Rebecca Hains said the Transportation Security Administration agent at McCarran International Airport took her cupcake, telling her its frosting was enough like a gel to violate TSA restrictions on allowing liquids and gels onto flights to prevent them from being used as explosives. She said the agent told her the frosting was conforming to the jar it was inside.
“I just thought this was terrible logic,” Hains said.
Hains, who lives in Peabody, just north of Boston, said the agent didn’t seem concerned that the cupcake could actually be explosive, just that it fit some bureaucratic definition about what was prohibited. She said he even offered to let her eat it away from the airport security area.
Hains, a 35-year-old communications professor at Salem State University, said she told the agent she had passed through security at Boston’s Logan International Airport earlier in the week with two cupcakes packaged in jars, gifts from a student. But she said the agent told her that just meant TSA in Boston didn’t do its job.
The TSA, which is entrusted with protecting the nation’s transportation system, was reviewing the situation, agency spokesman Nico Melendez said. Passengers are allowed to take cakes and cupcakes through checkpoints, he said.
Hains ultimately surrendered the cupcake. But she said the situation highlighted a lack of common sense by the agent and the ludicrousness of TSA policies.
“It’s not really about the cupcake; I can get another cupcake,” she said. “It’s about an encroachment on civil liberties. We’re just building up a resistance and tolerance to all these things they’re doing in the name of security, when it’s really theater. It is not keeping us safe.”

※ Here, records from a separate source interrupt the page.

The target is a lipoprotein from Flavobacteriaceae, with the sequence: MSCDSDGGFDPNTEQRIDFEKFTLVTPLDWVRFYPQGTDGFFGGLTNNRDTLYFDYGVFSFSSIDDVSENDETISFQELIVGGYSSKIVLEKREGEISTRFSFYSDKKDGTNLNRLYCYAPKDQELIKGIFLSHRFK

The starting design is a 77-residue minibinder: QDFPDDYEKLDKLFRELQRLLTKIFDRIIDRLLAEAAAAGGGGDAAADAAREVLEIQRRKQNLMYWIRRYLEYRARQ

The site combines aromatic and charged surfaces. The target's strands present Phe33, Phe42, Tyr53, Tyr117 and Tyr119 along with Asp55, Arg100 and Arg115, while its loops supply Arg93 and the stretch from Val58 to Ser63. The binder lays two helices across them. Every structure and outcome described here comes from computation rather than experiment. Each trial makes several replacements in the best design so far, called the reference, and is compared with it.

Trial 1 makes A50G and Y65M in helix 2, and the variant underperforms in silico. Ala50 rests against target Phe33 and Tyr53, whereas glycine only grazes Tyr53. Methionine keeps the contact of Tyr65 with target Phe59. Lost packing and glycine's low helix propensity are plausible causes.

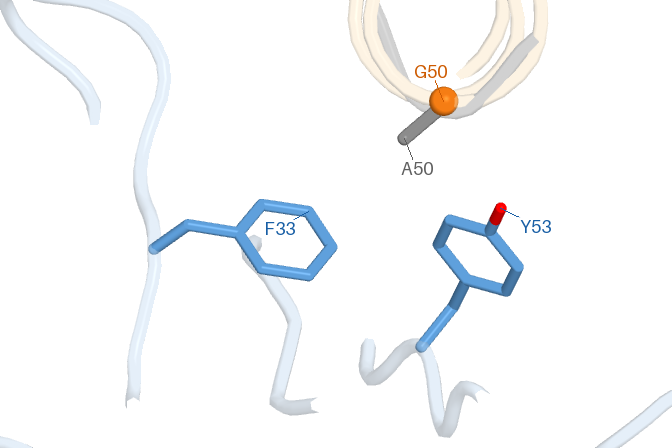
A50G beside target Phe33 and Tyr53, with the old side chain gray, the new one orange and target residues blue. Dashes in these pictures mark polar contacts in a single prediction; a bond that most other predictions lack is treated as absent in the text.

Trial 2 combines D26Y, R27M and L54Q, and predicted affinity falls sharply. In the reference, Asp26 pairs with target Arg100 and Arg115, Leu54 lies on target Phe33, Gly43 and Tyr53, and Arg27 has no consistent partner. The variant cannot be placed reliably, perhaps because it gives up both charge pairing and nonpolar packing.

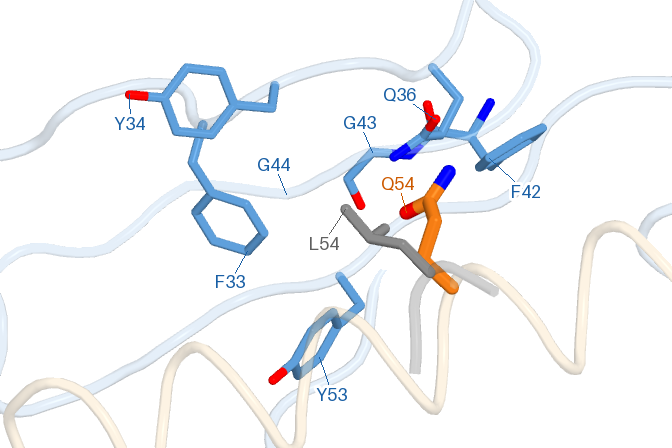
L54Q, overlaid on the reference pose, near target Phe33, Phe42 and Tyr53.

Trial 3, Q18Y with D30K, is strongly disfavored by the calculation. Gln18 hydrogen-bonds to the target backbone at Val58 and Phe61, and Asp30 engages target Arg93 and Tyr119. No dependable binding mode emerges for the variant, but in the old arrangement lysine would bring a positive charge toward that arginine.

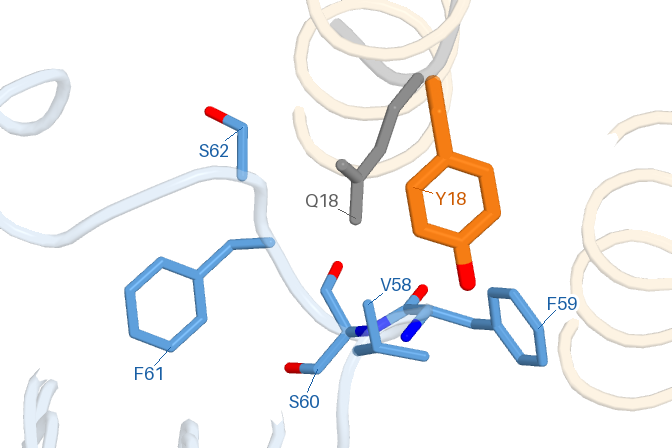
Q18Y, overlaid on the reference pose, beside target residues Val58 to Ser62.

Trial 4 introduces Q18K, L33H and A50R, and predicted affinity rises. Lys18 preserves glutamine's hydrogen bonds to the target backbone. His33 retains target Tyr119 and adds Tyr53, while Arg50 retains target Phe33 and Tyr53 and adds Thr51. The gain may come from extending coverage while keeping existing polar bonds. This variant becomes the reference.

Air travel is definitely not what it used to be. With that said, it’s really not much of a surprise that frosting on cupcakes would get confiscated for resembling plastic explosives.
Ever since that terrorist with the explosive sneakers was thwarted from igniting them, we have been itemizing what we’re allowed to carry onto planes, from toothpaste to cologne.
The TSA has deemed that a certain amount of liquid explosives could be enough to bring down a 747 jet. So, now I’m forced to limit the ounces of make-up and moisturizer I would like to travel with.
Fortunately, most hotels are providing complimentary shampoo and conditioner, and in some cases, even lotion. But, there’s still nothing like your own. I generally can find my favorite brands in convenient “travel sizes,” and that helps out tremendously.
However, if I ever wanted to bring back some of my mom’s homemade salsa or jarred peppers, I may just be plain out of luck. These are things she now has to send to me via UPS Ground.
The time has finally come where our freedoms are being seriously restricted because somehow terrorists may have figured out a way to make explosives out of cupcakes.
Isn’t it comforting to know that when it comes to safe air travel that no stone has been left unturned? Suddenly, the MegaBus and railway travel are starting to look better and better all the time.